===== Record set =====

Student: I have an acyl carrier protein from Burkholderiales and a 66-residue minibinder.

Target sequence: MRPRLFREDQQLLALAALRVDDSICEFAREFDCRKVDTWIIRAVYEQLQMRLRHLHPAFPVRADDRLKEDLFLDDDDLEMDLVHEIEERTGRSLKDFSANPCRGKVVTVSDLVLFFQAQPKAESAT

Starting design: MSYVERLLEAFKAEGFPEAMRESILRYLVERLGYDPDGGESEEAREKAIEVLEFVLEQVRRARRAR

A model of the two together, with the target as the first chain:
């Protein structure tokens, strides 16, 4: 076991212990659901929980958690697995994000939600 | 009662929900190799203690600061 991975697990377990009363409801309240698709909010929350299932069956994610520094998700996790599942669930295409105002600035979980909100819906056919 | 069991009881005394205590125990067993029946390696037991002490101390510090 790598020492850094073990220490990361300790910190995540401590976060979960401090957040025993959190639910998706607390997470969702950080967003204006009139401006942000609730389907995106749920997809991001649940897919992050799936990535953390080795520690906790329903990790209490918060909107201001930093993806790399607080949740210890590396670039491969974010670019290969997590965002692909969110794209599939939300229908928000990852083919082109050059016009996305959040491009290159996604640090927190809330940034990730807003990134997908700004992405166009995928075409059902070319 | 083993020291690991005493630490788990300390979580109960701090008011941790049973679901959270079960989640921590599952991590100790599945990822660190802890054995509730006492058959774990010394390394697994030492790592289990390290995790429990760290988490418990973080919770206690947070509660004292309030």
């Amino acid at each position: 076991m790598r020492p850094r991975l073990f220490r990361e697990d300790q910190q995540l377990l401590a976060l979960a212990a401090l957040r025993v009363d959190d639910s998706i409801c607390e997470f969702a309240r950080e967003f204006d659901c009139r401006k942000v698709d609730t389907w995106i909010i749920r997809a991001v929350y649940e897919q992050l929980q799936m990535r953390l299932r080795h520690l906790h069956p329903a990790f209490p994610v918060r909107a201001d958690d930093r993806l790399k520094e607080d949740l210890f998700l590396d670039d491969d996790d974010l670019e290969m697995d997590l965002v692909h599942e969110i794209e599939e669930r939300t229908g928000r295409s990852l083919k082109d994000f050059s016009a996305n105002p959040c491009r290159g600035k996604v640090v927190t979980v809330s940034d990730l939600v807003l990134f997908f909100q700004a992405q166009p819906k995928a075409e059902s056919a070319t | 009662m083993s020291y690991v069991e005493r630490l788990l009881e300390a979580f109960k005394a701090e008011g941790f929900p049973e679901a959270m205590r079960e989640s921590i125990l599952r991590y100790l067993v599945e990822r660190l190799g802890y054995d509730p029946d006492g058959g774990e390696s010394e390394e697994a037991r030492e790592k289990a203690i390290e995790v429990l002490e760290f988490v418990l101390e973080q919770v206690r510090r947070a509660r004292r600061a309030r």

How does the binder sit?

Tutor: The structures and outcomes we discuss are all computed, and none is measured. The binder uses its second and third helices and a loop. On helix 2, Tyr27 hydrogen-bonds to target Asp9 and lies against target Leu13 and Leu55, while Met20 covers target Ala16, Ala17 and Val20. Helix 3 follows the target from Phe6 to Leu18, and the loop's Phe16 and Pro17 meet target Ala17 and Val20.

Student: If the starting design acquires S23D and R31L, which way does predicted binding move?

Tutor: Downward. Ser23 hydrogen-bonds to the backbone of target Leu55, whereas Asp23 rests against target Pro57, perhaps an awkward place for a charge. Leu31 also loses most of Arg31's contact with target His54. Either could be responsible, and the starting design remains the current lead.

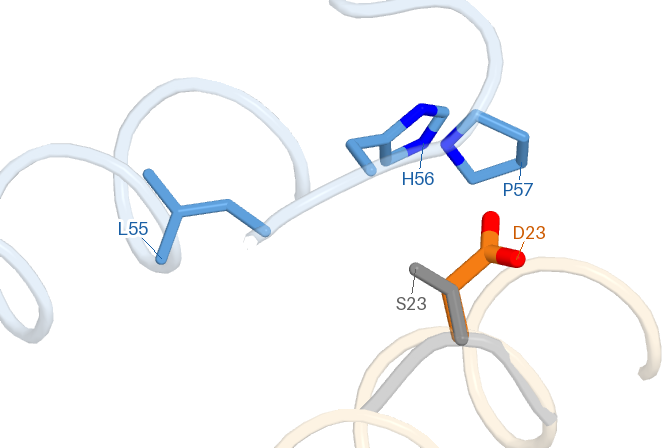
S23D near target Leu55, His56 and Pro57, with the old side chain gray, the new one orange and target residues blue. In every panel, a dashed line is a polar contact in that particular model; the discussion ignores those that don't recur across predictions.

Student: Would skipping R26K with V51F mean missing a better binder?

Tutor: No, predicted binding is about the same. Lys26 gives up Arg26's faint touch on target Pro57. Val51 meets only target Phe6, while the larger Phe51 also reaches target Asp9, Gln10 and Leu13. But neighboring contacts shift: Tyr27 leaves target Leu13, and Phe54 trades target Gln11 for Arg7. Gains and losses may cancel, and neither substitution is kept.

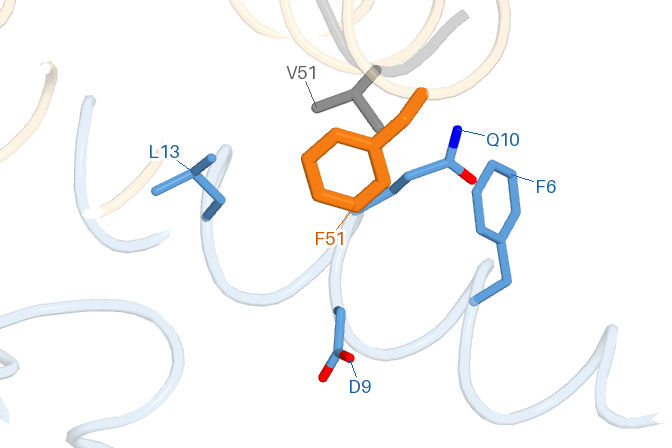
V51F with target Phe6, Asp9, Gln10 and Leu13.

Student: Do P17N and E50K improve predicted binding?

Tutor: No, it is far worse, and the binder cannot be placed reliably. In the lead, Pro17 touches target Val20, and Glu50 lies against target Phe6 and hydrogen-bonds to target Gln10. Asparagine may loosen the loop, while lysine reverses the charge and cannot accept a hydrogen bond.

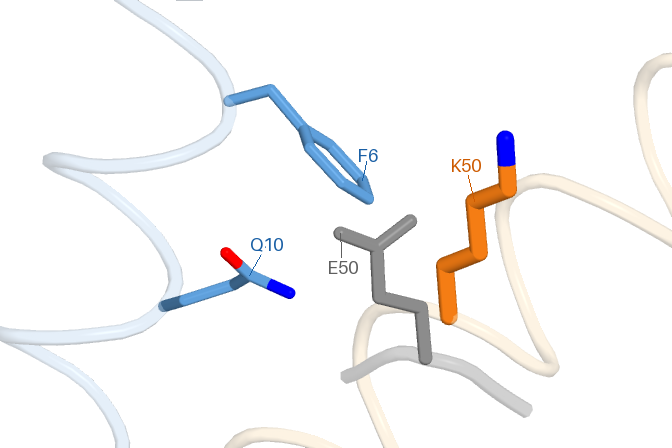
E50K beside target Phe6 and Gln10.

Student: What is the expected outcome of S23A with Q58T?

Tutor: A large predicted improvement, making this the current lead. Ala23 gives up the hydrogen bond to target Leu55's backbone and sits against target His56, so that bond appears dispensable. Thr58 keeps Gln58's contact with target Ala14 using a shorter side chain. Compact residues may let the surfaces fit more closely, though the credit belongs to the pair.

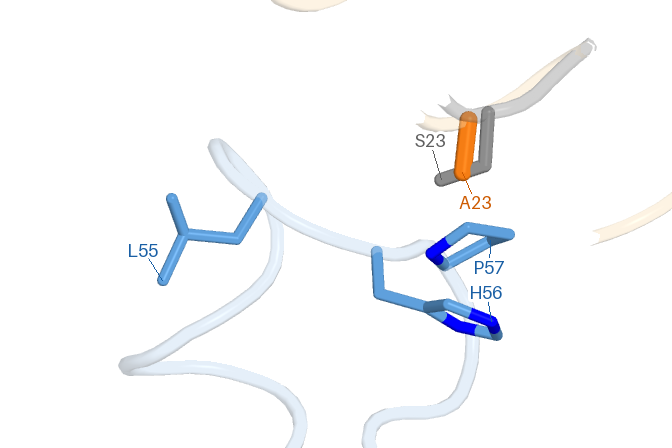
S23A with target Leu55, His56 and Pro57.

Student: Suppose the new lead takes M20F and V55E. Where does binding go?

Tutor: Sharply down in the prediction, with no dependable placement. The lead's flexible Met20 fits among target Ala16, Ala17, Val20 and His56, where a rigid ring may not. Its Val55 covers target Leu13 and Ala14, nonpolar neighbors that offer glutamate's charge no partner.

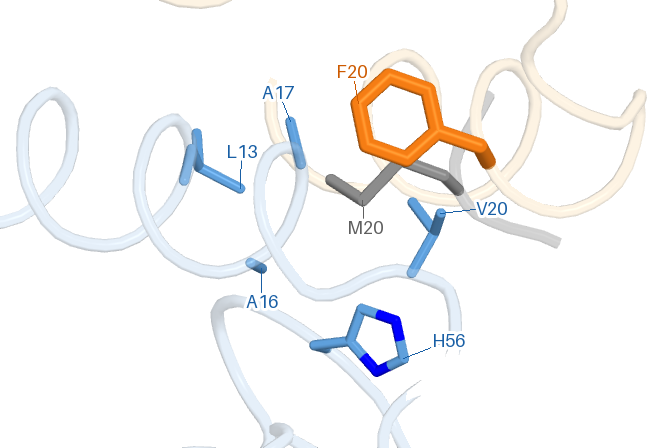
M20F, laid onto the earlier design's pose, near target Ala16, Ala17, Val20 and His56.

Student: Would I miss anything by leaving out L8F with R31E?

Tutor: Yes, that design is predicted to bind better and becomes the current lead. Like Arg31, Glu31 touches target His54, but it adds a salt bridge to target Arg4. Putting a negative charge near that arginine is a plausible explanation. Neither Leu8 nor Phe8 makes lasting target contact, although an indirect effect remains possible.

=====

Where a line above holds the word "residues", copy it.

▶ _Exercise answer_:
S23D near target Leu55, His56 and Pro57, with the old side chain gray, the new one orange and target residues blue. In every panel, a dashed line is a polar contact in that particular model; the discussion ignores those that don't recur across predictions.
Tutor: A large predicted improvement, making this the current lead. Ala23 gives up the hydrogen bond to target Leu55's backbone and sits against target His56, so that bond appears dispensable. Thr58 keeps Gln58's contact with target Ala14 using a shorter side chain. Compact residues may let the surfaces fit more closely, though the credit belongs to the pair.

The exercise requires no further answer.